Effectivement, nous sommes exposés à des petites doses de plusieurs pesticides différents. Comme vous le dites, il est tout à fait possible que ces cocktails de produits interagissent entre eux. Malgré tout, la conclusion reste la même : manger des fruits et des légumes est bon pour la santé et les bénéfices dépassent les risques potentiels des pesticides qu’ils contiennent.
Que fait-on lorsque les pesticides utilisés en agriculture bio sont plus néfastes que ceux utilisés en agriculture traditionnelle? Je pense entre autres ici au sulfate de cuivre, qui est beaucoup plus toxique que le glyphosate. De plus, l’épandage de pesticides/herbicides bio doit souvent être fait plus souvent et en plus grandes quantités que les pesticides/herbicides traditionnels.
Serait-il possible pour vous de me donner des références par rapport à ce que vous avancez? En ce qui concerne la fréquence des épandages, je dois avouer ne pas être au courant. Cela étant dit, il reste que les fruits et légumes bio contiennent moins de traces de pesticides que ceux qui ne le sont pas.

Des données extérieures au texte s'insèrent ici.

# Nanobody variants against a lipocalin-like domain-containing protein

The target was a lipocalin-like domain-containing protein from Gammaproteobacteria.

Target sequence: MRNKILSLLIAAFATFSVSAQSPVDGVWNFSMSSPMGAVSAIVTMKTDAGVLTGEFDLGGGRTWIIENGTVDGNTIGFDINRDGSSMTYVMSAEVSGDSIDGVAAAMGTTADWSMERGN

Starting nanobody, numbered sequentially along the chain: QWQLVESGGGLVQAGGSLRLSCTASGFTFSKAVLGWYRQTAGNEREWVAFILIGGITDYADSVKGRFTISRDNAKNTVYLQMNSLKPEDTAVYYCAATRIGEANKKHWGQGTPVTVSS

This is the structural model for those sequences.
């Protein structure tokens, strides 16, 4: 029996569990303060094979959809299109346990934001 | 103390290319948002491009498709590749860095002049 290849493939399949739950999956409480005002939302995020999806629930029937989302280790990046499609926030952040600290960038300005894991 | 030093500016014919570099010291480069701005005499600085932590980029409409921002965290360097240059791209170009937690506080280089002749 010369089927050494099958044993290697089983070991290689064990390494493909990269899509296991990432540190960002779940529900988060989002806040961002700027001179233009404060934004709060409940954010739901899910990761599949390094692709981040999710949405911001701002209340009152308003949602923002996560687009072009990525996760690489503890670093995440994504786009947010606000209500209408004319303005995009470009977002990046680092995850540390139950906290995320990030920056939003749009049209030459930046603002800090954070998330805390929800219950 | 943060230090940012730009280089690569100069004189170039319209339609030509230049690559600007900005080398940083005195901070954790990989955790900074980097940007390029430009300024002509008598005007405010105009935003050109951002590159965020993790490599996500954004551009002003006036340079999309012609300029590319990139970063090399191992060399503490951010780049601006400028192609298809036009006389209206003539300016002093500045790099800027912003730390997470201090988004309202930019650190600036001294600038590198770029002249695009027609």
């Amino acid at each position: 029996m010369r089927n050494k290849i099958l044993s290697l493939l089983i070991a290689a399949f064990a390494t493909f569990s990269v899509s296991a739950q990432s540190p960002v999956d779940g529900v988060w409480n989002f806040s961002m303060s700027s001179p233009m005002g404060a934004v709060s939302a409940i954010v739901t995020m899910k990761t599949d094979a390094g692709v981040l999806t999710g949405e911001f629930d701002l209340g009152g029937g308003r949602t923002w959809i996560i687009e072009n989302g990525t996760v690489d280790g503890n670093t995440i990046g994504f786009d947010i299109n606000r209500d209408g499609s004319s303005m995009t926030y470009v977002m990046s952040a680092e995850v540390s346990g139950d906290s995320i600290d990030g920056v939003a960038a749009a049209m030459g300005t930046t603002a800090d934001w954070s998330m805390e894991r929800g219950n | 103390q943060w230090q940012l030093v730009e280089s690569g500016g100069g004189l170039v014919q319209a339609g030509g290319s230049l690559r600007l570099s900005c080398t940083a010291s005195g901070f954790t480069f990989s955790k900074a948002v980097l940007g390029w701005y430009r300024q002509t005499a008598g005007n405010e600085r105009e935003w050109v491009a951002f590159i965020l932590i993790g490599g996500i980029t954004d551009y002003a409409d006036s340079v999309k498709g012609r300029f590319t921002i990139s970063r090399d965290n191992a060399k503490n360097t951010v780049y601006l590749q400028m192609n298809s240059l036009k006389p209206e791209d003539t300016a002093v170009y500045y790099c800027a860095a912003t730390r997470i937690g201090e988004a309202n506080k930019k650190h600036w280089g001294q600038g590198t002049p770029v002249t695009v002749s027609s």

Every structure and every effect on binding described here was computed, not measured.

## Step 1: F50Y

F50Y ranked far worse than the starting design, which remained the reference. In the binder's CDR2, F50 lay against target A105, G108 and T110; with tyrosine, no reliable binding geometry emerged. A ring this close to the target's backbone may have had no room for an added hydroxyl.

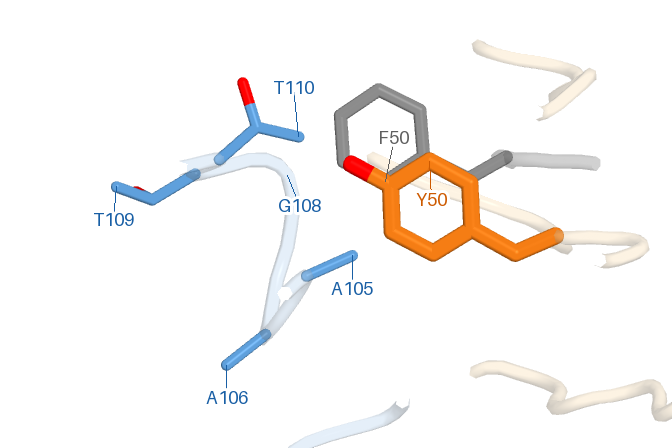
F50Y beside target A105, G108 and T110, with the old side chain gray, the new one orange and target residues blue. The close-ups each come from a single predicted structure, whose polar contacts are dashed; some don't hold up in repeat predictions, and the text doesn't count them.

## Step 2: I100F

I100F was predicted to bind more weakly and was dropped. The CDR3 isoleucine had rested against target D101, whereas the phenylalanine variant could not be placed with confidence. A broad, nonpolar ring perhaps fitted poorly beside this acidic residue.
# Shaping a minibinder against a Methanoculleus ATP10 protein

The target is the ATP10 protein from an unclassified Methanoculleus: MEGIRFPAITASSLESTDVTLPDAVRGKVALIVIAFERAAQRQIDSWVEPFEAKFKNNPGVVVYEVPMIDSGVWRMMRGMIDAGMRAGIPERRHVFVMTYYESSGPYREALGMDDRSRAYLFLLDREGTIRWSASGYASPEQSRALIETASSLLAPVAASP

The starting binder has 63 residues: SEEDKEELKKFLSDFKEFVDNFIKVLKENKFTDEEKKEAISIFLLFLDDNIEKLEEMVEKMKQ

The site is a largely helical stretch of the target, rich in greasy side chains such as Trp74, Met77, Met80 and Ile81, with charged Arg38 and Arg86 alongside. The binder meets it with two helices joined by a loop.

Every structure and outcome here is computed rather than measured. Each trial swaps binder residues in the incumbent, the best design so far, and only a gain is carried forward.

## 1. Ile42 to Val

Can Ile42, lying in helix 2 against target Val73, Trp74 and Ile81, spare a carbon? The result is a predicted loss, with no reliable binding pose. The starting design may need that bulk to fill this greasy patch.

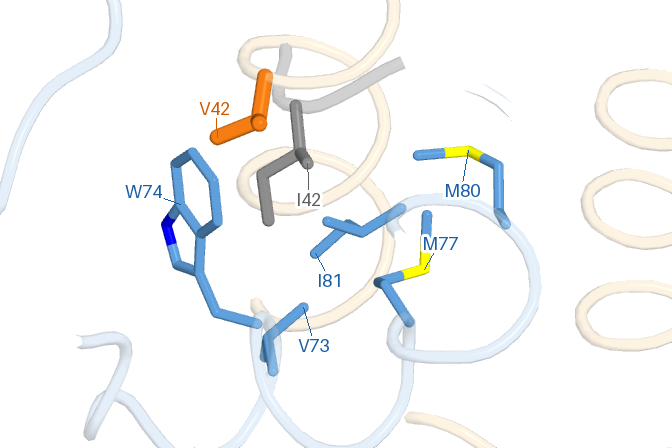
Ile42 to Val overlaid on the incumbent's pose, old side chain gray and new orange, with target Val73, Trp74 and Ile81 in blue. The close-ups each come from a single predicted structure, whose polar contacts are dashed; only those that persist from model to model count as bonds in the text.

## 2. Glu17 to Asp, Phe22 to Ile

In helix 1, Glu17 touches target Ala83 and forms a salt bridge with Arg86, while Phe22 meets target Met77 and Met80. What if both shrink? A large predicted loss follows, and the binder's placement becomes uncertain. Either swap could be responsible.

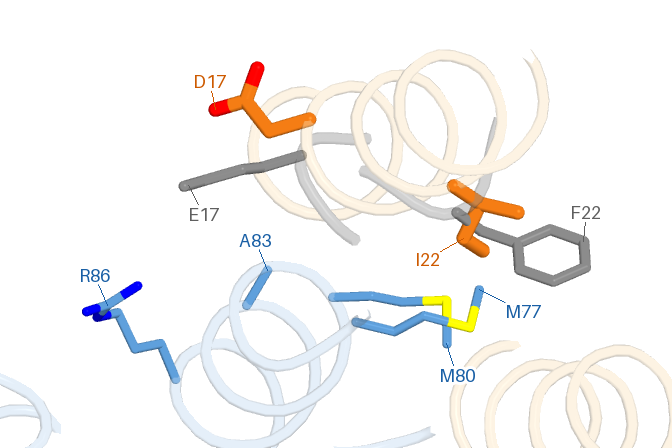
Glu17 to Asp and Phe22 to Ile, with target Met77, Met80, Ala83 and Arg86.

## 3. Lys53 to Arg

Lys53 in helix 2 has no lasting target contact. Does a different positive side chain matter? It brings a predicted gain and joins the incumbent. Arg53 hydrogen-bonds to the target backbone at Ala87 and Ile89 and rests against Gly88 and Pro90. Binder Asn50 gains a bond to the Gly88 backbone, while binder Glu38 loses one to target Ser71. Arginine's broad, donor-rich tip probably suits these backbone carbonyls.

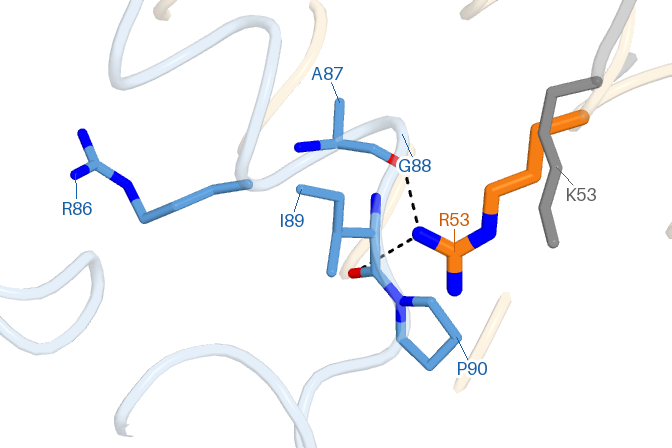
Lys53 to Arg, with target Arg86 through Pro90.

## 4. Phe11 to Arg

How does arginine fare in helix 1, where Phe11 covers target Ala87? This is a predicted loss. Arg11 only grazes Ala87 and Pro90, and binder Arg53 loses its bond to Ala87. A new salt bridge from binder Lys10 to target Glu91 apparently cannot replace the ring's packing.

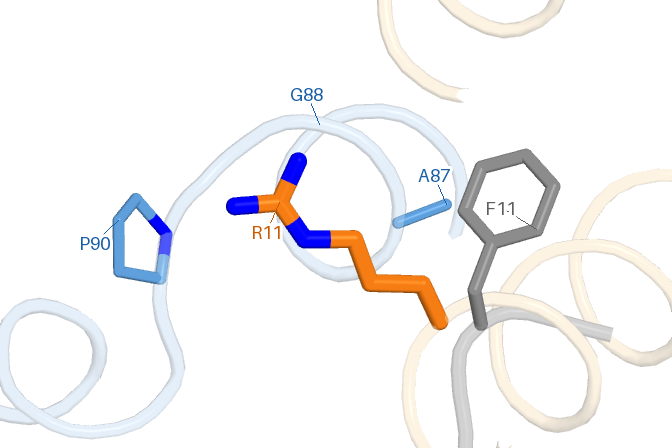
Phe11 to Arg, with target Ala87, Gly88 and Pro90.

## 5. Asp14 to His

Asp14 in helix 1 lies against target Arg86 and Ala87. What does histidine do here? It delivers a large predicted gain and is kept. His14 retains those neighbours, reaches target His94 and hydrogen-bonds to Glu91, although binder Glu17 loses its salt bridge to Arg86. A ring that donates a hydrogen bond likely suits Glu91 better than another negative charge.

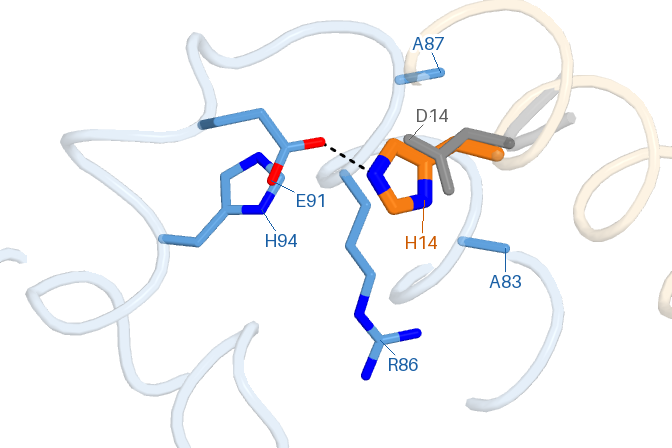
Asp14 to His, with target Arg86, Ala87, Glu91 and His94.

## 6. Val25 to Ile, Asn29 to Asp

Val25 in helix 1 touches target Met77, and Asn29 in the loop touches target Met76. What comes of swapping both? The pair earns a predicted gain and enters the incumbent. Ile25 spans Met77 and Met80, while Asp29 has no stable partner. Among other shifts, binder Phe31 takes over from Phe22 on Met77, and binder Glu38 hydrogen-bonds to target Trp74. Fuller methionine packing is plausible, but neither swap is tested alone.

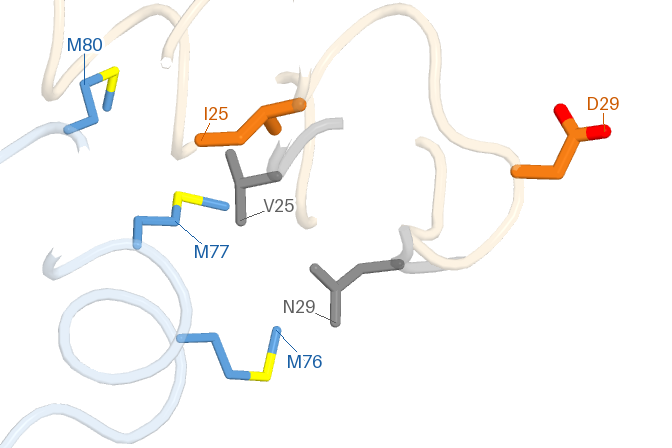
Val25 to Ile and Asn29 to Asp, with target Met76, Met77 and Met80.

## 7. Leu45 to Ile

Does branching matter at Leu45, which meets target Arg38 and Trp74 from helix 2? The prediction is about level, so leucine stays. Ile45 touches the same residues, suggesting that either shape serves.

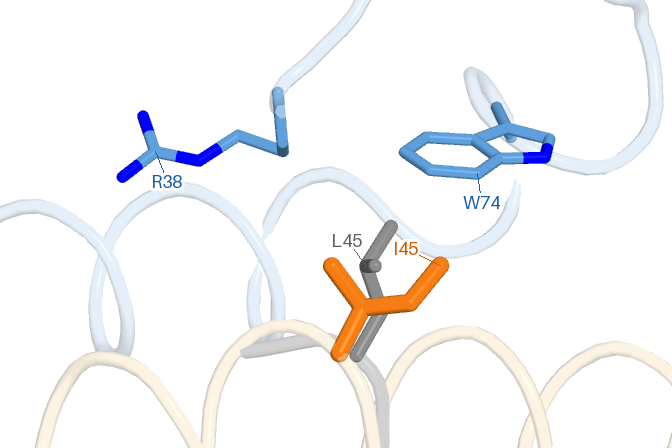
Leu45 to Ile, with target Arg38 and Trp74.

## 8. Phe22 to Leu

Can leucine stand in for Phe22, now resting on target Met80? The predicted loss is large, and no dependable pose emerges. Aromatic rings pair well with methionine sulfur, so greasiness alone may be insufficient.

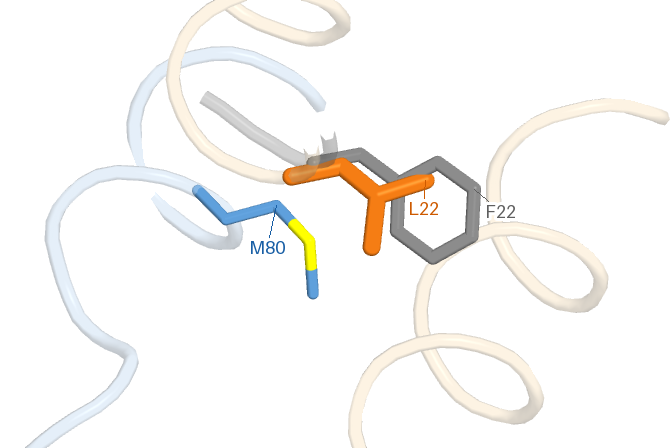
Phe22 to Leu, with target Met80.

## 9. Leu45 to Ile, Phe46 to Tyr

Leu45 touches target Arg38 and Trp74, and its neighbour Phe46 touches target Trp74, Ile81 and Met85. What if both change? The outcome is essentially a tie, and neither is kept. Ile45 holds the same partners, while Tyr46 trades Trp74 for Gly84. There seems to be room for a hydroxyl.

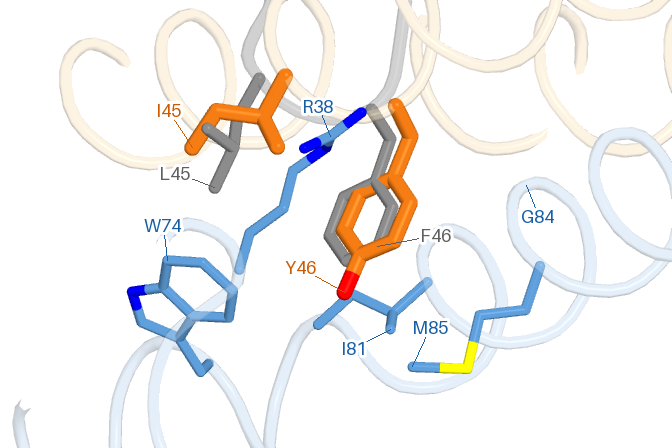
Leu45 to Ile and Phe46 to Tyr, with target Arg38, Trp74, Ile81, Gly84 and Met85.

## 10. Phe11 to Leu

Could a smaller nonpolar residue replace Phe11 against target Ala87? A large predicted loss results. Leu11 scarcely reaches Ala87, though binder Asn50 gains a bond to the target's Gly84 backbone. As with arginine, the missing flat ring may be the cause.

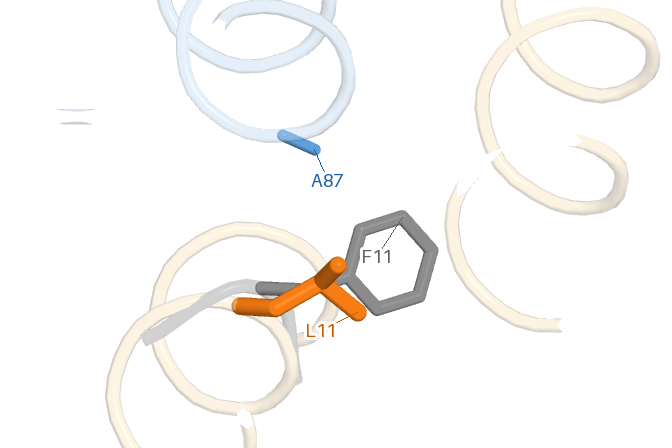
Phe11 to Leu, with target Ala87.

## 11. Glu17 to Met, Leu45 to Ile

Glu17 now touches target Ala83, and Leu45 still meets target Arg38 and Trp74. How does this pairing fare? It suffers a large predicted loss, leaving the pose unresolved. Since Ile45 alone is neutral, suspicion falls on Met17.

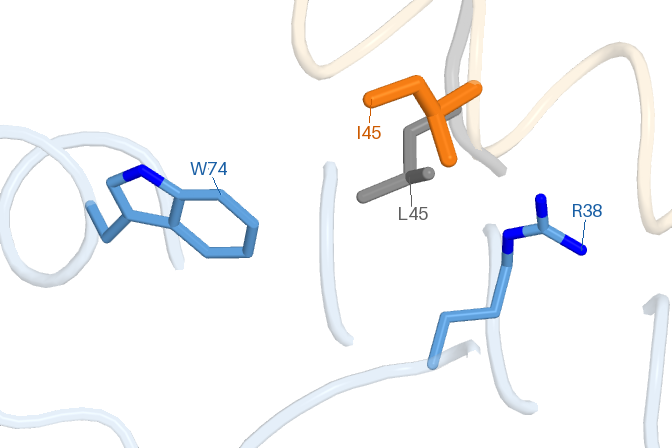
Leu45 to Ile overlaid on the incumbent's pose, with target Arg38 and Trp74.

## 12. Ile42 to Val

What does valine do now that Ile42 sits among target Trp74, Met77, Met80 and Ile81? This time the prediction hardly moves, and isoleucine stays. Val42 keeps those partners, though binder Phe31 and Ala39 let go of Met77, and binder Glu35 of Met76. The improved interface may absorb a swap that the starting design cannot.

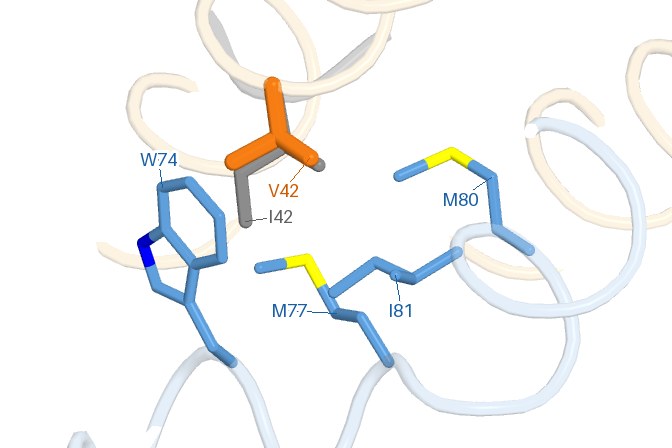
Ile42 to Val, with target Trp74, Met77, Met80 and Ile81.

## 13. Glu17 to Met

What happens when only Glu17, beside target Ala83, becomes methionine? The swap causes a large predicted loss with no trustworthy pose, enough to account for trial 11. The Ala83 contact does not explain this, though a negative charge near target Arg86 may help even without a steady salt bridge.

On le sait car ces données proviennent d’études où on a analysé la teneur en pesticides de ces produits, dans le but de les comparer.
Bonjour,
En fait, le principale problème des pesticides non organique mais chimiques, c’est la bioaccumulation. C’est à dire que ces produits vont se concentrer dans le fruits ou le légumes puis dans notre corps toute notre vie contrairement aux produits utilisés dans l’agriculture bio qui seront évacués par le corps.
Après, rien ne vous empêche de bien nettoyer vos produits bio pour en enlever les potentiels résidus.
La bioaccumulation est notamment le principale problème lié au cocktail chimique, vu que ça génère une accumulation sur une longue durée.
Quelques liens :
Une enquête de cash investigation « Produits chimiques : nos enfants en danger » :
https://www.youtube.com/watch?v=bOSVKfmFusg
ETUDE DES RISQUES LIES A L’UTILISATION DES PESTICIDES ORGANOCHLORES ET IMPACT SUR L’ENVIRONNEMENT ET LA SANTE HUMAINE :
https://tel.archives-ouvertes.fr/tel-00330431/document
Article du journal Le Monde :
http://www.lemonde.fr/planete/article/2013/06/13/pesticides-les-preuves-du-danger-s-accumulent_3429549_3244.html
J’ajouterais ceci : https://antoineleblet.wordpress.com/2017/02/24/le-bio-cest-le-mal-vive-le-conventionnel/
Merci pour ces liens que je consulterai.
Bonne journée,
Je crois qu’il est important d’éviter de manger des pesticides. Malheureusement, la majorité des gens ignorent qu’il existe des pesticides néfastent dans la certification BIO. Ce sont, en fait, des pesticides non-sélectifs, ce qui veut dire que ce pesticide peut tuer les insectes sans préjudices (abeilles, insectes bénéfiques, amphibiens, etc). Étant maraîchère moi-même, je crois que la meilleure chose est de demander à son fermier local s’il utilise des pesticides (même bio!!!).